Это тоже воздействует на меня успокаивающе. Даже немножко дурманит.

Может быть, одна из причин, по которым мне так нравится это полотно, заключается в том, что люди на нем выглядят такими, какие есть. Они лишены воспоминаний, кои заставляют их мучиться, переживать, не спать по ночам, выходить на улицу, чтобы охотиться за сокровищами и «сувенирами».

Ох, эти воспоминания!

Июнь, мне пять лет. Отец сажает меня перед собой, засовывает обратно в пачку незакуренную сигарету и начинает объяснять, почему я не их ребенок. «Мы взяли тебя к себе потому, что очень хотели, чтобы ты был с нами, и мы любим тебя, пусть даже ты нам не родной сын, ты ведь меня понимаешь, правда?» Вообще-то я не очень хорошо понимаю и молча смотрю на него. Мать терзает пальцами мокрую салфетку и говорит надрывным голосом, что любит меня, как родного сына, и даже еще сильнее, хотя мне непонятно, с какой стати ей любить меня больше, чем родного сына. Врет, наверное.

Отец уходит на свою вторую работу. Мать занимается остальными детьми, оставив пятилетнего приемыша размышлять над услышанным. Я испытываю такое чувство, будто у меня что-то отобрали. Только не могу сообразить, что именно. Смотрю в окно. Вид очень красивый: горы, зелень, прозрачный воздух. Но мне хочется к себе в комнату; туда я и отправляюсь.

Август, мне семь лет. Отец и мать опять дрались. Самая старшая из нас, Лидия, плачет: «Не уходите, не уходите, не уходите!..» Лично я готовлюсь к худшему, запасаюсь провиантом и мелочью (взрослые никогда не замечают пропажи мелких монет). У меня уже скопилось на сто тридцать четыре доллара блестящих и тусклых медяков. Складываю их в коробки, спрятанные в потайном месте у меня в комнате.

Ноябрь, семь лет. Отец вернулся с «халтуры», где целый месяц «башлял вломные баксы» (он часто повторяет эту фразу, и мы с Лидией всякий раз улыбаемся). Спрашивает мать, где остальные дети. Она отвечает, что ей не под силу справиться с такой оравой. «Ты чего, обалдела? Считать разучилась? Звони давай куда-нибудь!» «Да-а, тебе легко приказывать», – плачет мать.

Их ругань нам с Лидией ничего не говорит, но оставляет в душе неприятный осадок.

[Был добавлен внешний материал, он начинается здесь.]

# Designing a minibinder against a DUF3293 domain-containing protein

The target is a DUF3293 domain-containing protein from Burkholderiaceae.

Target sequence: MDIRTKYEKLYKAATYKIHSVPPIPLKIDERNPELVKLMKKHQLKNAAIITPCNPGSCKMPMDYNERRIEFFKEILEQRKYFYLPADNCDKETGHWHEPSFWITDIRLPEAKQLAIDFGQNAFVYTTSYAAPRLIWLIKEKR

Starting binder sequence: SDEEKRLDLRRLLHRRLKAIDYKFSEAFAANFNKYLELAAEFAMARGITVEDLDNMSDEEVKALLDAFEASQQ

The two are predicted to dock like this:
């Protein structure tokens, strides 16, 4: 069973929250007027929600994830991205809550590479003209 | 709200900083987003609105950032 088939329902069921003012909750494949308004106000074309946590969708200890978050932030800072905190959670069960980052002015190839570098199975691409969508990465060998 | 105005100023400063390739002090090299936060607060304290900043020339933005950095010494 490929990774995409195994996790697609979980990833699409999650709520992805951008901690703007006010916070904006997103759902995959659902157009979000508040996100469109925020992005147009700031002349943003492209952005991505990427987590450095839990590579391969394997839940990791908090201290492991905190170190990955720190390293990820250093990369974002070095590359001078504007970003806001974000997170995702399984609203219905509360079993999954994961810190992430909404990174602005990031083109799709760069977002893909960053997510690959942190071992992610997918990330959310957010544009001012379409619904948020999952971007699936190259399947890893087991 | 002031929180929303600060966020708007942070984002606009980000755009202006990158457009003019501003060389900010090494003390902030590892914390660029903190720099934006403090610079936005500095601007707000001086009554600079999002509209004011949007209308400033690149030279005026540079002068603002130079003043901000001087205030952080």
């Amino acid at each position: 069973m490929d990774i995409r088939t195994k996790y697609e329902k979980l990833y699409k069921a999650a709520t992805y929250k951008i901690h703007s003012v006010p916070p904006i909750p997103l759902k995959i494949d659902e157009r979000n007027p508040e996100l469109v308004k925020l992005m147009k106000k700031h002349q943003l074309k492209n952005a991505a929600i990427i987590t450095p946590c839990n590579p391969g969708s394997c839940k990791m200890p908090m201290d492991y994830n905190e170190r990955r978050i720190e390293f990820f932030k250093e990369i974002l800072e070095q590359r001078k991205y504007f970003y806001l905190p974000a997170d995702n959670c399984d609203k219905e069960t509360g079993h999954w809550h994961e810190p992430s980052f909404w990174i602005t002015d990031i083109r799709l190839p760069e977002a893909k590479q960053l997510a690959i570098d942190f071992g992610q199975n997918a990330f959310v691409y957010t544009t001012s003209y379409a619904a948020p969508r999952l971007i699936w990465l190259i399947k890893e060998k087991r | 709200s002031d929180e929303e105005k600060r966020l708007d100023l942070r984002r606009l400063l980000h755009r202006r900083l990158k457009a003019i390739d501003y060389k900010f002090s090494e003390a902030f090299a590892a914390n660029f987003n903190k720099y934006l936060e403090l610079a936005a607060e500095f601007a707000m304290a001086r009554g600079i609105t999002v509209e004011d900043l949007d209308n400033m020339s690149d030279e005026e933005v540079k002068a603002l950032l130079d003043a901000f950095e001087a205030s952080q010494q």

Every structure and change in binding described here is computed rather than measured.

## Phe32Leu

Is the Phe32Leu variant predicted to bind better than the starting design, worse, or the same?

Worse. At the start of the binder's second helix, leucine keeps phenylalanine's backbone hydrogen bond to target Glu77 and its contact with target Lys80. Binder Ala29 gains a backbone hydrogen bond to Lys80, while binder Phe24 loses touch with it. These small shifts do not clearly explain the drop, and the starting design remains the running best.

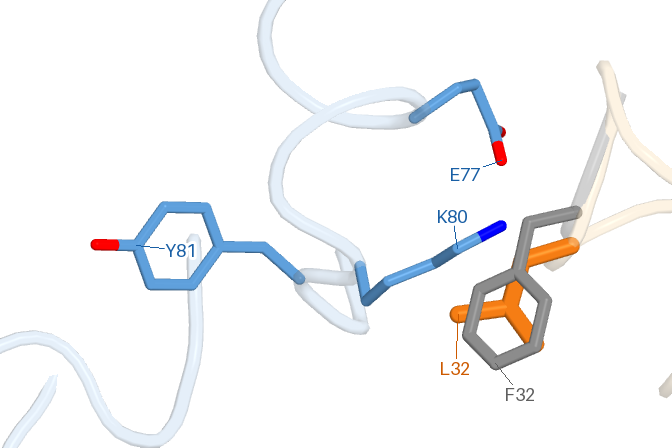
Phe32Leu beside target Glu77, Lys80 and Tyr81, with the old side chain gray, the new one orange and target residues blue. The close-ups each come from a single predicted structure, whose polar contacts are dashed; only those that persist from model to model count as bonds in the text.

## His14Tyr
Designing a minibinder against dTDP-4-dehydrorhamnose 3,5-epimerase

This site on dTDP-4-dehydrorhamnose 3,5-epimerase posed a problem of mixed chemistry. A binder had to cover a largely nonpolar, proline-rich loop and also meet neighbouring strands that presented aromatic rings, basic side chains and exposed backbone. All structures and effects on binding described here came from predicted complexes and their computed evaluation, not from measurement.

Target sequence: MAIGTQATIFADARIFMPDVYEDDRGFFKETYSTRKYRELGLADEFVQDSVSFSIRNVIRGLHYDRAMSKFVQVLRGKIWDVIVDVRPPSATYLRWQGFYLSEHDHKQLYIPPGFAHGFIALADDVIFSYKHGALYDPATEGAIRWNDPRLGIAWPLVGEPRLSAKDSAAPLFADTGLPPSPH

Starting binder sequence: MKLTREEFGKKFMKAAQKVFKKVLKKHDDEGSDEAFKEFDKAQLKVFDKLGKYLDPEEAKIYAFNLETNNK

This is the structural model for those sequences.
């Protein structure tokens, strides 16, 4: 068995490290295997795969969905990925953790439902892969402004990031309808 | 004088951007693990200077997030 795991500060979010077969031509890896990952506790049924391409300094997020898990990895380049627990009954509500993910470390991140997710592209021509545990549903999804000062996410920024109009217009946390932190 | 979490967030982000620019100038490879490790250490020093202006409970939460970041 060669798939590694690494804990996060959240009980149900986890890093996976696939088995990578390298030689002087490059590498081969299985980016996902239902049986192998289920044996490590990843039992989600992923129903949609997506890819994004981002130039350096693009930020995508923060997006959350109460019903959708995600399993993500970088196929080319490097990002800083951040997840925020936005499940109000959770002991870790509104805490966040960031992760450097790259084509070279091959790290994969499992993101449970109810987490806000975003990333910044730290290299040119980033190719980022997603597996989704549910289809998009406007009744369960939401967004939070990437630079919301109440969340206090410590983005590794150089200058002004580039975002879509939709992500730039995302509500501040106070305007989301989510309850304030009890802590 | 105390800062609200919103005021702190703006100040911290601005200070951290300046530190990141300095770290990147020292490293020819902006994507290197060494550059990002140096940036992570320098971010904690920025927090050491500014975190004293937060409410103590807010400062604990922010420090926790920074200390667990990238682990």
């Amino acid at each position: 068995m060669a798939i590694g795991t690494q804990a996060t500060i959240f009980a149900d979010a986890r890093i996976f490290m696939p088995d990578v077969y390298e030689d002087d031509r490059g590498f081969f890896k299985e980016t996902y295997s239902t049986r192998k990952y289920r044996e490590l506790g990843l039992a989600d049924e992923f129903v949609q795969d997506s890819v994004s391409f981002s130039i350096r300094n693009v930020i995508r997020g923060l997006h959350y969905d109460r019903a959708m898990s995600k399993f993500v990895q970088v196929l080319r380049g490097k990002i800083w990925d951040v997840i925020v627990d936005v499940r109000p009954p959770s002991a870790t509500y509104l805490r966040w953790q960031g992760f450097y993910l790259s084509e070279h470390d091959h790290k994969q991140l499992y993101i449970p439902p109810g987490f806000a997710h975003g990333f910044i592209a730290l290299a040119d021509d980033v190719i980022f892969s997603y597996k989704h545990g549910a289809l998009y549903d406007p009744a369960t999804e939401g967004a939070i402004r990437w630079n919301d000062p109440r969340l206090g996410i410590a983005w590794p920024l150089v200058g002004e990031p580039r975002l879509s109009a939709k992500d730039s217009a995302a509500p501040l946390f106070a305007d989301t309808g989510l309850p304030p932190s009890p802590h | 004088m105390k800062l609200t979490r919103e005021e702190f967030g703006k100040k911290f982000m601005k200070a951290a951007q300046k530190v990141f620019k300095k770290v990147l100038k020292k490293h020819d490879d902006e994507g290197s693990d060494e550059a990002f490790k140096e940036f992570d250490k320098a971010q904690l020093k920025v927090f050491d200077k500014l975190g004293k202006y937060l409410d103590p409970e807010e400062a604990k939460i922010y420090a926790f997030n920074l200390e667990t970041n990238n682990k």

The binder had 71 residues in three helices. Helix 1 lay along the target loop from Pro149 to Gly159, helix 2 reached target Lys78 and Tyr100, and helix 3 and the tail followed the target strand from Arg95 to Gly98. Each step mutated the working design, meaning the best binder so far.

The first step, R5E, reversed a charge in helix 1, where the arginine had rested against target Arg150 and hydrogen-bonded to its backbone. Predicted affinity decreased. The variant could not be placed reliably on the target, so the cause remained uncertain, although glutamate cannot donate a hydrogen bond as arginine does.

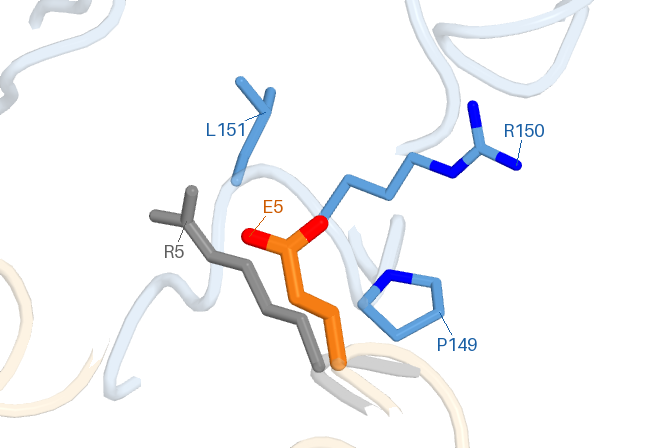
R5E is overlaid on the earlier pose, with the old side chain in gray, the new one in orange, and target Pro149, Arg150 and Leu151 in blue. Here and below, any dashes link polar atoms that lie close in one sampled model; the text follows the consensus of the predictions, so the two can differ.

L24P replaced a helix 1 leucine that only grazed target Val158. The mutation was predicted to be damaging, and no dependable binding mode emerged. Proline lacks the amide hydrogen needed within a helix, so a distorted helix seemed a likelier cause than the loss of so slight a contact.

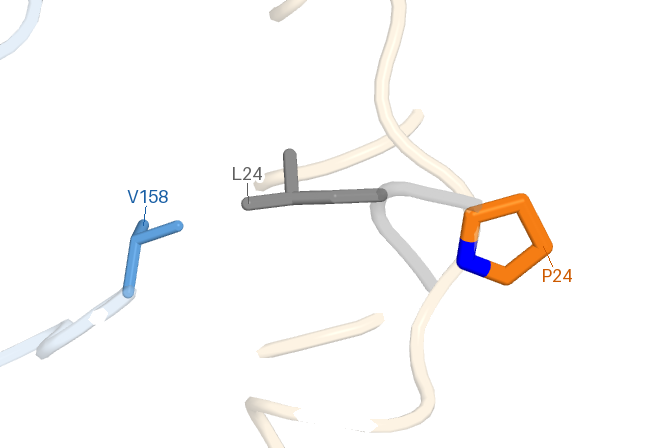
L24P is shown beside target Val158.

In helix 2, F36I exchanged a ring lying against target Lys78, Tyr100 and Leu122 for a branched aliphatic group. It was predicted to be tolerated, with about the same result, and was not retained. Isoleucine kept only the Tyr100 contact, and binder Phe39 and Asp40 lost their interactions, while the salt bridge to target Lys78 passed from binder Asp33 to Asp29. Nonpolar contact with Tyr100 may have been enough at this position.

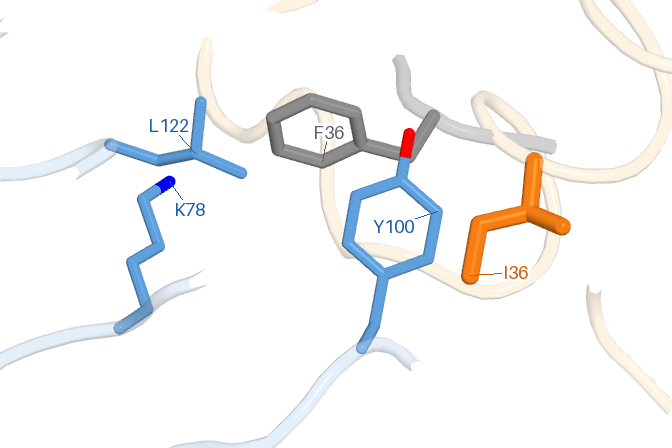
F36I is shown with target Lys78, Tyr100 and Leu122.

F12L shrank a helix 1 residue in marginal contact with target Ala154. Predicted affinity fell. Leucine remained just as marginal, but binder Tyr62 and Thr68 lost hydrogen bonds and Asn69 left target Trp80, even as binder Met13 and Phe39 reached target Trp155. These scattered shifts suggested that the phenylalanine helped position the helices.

В моей кладовке уже двести пятьдесят два доллара мелочью, тридцать три банки консервированных помидоров, восемнадцать других овощей, двенадцать упаковок спагетти, припрятанных несмотря даже на то, что они мне не нравятся. Запастись – вот что для меня самое главное.

Октябрь, девять лет. Они набрали еще несколько осиротевших детей. Теперь нас девятеро. Я и Лидия помогаем. Ей уже четырнадцать, и она знает, как заботиться о младших. Лидия просит отца купить девочкам куклы; у нее самой никогда не было кукол, а это важно. Он говорит: какой прок от социалки, если тратить деньги на всякое дерьмо?